Monday, March 22, 2010
Warning in JDO lazy fetch with App Engine
If you consistently meets the warning "org.datanucleus.store.appengine.MetaDataValidator warn: Meta-data warning for ****: The datastore does not support joins and therefore cannot honor requests to place related objects in the default fetch group. The field will be fetched lazily on first access. You can modify this warning by setting the datanucleus.appengine.ignorableMetaDataBehavior property in your config. A value of NONE will silence the warning. A value of ERROR will turn the warning into an exception." like this, please add the following line into your jdoconfig.xml:
<property name="datanucleus.appengine.ignorableMetaDataBehavior" value="NONE" />
Although it is quite obvious, but it's the problem where you put it might confuse many people.
<property name="datanucleus.appengine.ignorableMetaDataBehavior" value="NONE" />
Although it is quite obvious, but it's the problem where you put it might confuse many people.
Wednesday, March 17, 2010
Using memcache in GAE/J
Actually memcache is not a brand new concept, it has been utilized in many large scale projects. The most famous memcache event will be the Whale in Twitter's front page. To understand the background knowledge of memcache, please Google it. In one sentence, memcache is a way to cache those frequently used data internal or external to reduce the cost of database query and remote invocation. This is a very classical way in dealing with all kinds of database, however since most of the codes are written in low level , most of the developers are out of touch. Here, with the help of memcache, to transplant this idea into the application level, which will definitely be a great boost to large scale applications.

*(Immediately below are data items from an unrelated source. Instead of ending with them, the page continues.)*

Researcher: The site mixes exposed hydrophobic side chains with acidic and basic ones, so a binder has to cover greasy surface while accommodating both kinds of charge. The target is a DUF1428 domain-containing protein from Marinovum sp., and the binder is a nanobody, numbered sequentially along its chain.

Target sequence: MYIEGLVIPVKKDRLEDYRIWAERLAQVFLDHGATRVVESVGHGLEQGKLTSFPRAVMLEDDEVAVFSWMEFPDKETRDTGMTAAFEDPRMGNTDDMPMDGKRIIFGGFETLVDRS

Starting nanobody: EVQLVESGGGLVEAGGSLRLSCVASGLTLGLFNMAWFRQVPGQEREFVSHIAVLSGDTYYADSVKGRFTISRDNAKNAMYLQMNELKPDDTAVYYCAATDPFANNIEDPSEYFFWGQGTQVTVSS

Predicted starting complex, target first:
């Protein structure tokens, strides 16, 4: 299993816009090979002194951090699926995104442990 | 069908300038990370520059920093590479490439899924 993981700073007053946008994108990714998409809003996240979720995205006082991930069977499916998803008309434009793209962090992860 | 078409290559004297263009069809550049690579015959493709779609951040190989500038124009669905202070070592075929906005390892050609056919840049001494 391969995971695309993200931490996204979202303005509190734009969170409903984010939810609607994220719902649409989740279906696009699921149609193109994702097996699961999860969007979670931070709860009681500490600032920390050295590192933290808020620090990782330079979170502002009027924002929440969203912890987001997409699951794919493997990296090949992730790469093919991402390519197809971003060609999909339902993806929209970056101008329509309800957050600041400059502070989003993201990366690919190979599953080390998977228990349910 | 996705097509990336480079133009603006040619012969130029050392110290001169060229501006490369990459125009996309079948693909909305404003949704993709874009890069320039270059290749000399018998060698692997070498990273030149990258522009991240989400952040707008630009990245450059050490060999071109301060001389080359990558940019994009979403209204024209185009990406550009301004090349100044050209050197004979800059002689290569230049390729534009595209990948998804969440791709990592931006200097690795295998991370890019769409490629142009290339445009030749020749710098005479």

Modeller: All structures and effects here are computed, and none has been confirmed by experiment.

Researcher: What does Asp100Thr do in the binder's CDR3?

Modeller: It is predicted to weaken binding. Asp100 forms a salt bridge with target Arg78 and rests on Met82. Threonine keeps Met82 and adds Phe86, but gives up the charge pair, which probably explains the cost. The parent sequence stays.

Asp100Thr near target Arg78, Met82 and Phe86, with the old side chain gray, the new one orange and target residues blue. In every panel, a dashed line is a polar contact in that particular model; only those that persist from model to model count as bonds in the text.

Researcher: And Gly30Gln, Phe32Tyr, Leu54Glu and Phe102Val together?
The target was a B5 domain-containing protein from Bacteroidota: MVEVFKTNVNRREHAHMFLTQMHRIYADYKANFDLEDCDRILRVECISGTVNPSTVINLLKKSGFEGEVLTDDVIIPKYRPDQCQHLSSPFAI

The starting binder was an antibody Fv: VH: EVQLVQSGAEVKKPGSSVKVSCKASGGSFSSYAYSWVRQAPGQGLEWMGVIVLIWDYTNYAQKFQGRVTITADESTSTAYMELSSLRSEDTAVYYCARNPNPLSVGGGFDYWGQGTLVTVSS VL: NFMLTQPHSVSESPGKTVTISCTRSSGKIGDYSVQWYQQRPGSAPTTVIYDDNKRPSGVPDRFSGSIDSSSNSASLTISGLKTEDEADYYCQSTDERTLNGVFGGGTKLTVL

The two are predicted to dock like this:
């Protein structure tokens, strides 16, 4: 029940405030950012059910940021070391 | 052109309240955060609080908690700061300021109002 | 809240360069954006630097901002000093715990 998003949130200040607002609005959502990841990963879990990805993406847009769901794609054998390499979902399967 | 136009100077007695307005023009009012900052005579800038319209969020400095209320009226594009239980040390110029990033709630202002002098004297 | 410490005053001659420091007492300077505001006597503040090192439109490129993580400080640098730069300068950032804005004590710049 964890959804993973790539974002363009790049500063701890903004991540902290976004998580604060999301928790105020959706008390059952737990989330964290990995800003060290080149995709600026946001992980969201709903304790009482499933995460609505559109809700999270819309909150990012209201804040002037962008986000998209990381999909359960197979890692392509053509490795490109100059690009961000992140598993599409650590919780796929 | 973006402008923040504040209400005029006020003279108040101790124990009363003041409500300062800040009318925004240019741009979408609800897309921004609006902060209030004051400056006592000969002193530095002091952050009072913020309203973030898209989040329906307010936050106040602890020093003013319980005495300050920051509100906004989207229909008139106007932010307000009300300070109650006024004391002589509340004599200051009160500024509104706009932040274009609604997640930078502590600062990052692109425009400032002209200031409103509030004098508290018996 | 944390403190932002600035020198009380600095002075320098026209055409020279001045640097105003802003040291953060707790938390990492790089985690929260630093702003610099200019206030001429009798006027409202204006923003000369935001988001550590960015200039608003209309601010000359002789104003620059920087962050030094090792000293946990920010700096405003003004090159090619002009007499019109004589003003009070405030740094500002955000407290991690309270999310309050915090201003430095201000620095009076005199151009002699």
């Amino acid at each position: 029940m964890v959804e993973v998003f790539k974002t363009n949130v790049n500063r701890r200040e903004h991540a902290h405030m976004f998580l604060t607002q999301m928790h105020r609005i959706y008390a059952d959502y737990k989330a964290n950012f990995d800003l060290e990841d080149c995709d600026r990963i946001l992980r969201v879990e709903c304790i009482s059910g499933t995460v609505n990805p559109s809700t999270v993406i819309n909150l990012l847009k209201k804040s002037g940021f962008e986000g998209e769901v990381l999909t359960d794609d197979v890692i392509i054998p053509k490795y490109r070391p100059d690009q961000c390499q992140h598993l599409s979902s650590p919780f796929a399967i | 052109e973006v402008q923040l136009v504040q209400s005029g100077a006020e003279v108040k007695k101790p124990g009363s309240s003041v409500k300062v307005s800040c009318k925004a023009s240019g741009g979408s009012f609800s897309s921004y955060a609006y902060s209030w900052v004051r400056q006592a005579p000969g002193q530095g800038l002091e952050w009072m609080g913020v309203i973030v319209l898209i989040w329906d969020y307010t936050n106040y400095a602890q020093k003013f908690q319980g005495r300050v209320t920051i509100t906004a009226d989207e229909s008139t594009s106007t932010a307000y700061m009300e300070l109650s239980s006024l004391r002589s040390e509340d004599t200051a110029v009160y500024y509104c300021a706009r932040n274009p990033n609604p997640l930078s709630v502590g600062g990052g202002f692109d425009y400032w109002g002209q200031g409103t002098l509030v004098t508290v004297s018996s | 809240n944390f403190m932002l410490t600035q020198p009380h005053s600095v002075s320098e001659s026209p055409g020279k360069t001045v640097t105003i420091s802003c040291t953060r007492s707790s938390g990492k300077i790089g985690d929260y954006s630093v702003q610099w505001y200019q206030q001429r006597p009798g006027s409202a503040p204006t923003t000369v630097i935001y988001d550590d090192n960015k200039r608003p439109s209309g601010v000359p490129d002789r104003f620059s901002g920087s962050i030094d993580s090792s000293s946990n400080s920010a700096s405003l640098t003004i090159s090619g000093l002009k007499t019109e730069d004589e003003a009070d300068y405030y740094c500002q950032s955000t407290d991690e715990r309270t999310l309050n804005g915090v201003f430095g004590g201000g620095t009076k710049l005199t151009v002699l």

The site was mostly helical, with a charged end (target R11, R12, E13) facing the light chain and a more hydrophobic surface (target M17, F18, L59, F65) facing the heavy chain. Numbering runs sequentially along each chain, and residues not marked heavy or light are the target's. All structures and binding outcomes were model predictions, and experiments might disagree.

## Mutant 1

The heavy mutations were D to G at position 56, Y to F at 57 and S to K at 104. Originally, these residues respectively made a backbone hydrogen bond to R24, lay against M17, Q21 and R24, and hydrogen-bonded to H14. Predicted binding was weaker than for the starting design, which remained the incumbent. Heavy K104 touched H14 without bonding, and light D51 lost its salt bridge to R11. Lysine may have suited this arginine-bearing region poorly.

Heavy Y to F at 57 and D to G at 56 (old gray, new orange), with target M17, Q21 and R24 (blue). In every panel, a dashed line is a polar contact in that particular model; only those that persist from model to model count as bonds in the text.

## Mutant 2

Google App Engine supports memcache for a long time, which should be one of its born advantage. Here I'd like to briefly introduce how to use memcache in GAE/J. Sorry for those who are interested in Python.
First, let's construct a scenario. There is a university system in GAE/J which stores information for around 10k students. Such a system includes all kinds of information for students to use, such as enrollment, study blackboard, course selection and so on. As a result, there will be a huge demand on the database query. However, such kind of demand always falls in two parts, which part of the students who really like the system and would like to log in everyday, another part students who can be considered as "lazy" seldom care about this. As a result, to improve the efficiency of the system. to cache those frequently used information will be a good help. Here we assume there is a table called Student, no matter what kind of action to happen, there is always the need to query the data in Student table. Let's see how memcache to store the Student information.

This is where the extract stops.